The browser, managed by the Broad Institute of MIT and Harvard, provides access to analyses of whole exome sequencing data from 300,000 UK Biobank research participants.
UK Biobank is a large-scale biomedical database and research resource containing genetic, lifestyle and health information from half a million UK participants.
It includes blood samples, heart and brain scans and genetic data of the 500,000 volunteer participants and is globally available to approved researchers.
The genetic exome sequence analysis collaboration created the browsable resource by combining the genetic data from UK Biobank with detailed health information.

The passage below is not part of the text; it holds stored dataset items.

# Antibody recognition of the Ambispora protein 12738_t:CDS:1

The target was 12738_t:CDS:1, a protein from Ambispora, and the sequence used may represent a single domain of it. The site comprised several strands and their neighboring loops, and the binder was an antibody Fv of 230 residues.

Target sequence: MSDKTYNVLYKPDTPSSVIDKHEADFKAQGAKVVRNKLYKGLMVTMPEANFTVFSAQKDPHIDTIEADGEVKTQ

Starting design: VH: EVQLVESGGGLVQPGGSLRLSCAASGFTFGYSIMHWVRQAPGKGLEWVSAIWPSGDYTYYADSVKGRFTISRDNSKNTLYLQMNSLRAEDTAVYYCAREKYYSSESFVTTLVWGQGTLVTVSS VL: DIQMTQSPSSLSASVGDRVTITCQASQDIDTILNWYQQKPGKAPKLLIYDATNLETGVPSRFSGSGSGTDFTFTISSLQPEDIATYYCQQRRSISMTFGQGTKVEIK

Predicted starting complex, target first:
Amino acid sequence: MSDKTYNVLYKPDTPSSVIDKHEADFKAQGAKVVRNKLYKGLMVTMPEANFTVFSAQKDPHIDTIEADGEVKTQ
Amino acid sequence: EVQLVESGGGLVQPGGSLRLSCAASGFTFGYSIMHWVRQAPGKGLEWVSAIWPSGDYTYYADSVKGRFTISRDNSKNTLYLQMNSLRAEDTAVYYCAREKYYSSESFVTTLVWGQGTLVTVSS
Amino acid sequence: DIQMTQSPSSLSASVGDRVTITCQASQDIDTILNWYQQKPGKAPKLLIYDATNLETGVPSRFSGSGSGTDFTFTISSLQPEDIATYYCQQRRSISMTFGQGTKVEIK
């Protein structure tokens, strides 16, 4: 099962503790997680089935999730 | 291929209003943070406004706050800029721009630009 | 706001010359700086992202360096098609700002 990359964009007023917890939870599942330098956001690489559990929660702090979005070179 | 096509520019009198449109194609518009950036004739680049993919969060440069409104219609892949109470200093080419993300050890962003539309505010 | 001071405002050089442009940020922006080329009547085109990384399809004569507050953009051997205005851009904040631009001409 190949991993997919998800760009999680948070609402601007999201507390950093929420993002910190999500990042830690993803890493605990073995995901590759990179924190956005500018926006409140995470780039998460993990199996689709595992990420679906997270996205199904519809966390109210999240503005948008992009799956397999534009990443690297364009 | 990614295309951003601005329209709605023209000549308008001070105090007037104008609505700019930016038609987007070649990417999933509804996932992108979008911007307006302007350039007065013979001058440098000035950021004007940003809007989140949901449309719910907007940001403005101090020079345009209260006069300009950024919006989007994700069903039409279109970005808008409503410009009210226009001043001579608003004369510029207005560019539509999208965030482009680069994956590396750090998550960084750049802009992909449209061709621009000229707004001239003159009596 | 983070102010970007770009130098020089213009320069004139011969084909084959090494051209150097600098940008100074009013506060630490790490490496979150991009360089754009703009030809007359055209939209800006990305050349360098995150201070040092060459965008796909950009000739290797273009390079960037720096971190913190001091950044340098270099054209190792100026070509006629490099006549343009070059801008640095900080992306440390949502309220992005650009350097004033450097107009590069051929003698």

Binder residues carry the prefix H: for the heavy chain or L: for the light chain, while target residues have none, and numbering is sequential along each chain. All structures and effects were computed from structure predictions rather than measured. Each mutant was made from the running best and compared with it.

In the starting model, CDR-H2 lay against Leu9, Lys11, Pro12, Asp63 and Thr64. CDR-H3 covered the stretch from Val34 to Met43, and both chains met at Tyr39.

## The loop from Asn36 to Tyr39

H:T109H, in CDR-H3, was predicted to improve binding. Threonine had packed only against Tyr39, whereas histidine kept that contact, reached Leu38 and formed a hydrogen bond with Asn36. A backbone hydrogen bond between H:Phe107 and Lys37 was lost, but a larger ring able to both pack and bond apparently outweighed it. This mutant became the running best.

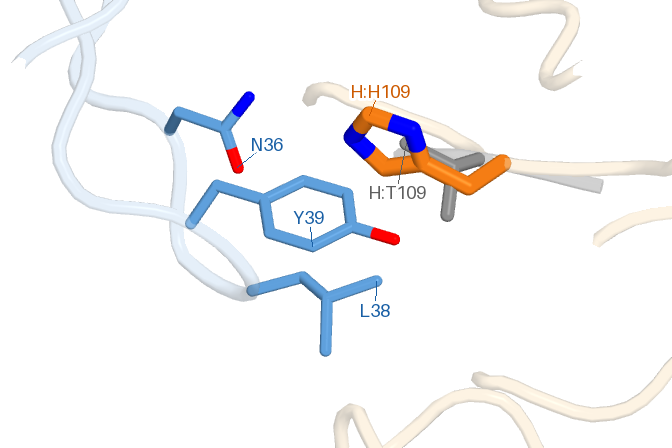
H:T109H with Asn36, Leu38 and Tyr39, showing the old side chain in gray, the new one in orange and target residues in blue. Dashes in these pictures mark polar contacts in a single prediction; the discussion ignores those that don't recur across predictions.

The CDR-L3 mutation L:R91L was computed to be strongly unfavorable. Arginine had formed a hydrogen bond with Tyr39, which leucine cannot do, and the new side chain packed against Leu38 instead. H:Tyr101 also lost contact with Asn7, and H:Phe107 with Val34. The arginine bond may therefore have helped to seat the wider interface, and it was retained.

UK Biobank principal investigator and chief executive professor Sir Rory Collins said: “Human genetics has been foundational to understanding disease etiologies and is a first step to finding solutions to some of humanity’s most devastating diseases.
“Our hope is that this information will allow researchers to better understand the human genome and identify therapeutic strategies that can specifically target the underlying causes of disease.”
The UK Biobank whole exome sequencing data has been generated as part of the UK Biobank Exome Sequencing Consortium, formed in 2018.
AbbVie, Biogen and Pfizer worked together with the Broad Institute for data processing and to conduct single variant and gene-based association testing.
They used around 4,000 UK Biobank phenotypes to identify associations between distinct genes or genetic variants and disease.
The Broad Institute chief data officer Anthony Philippakis said: “We are proud to be involved in this exciting project and believe the collected information will yield important insights for the global scientific community.
“By combining the expertise of the healthcare industry and the non-profit research community, we can carefully assess how biomedical data at this unprecedented scale is best utilised and hopefully accelerate the path from genetic discoveries towards novel therapeutics.”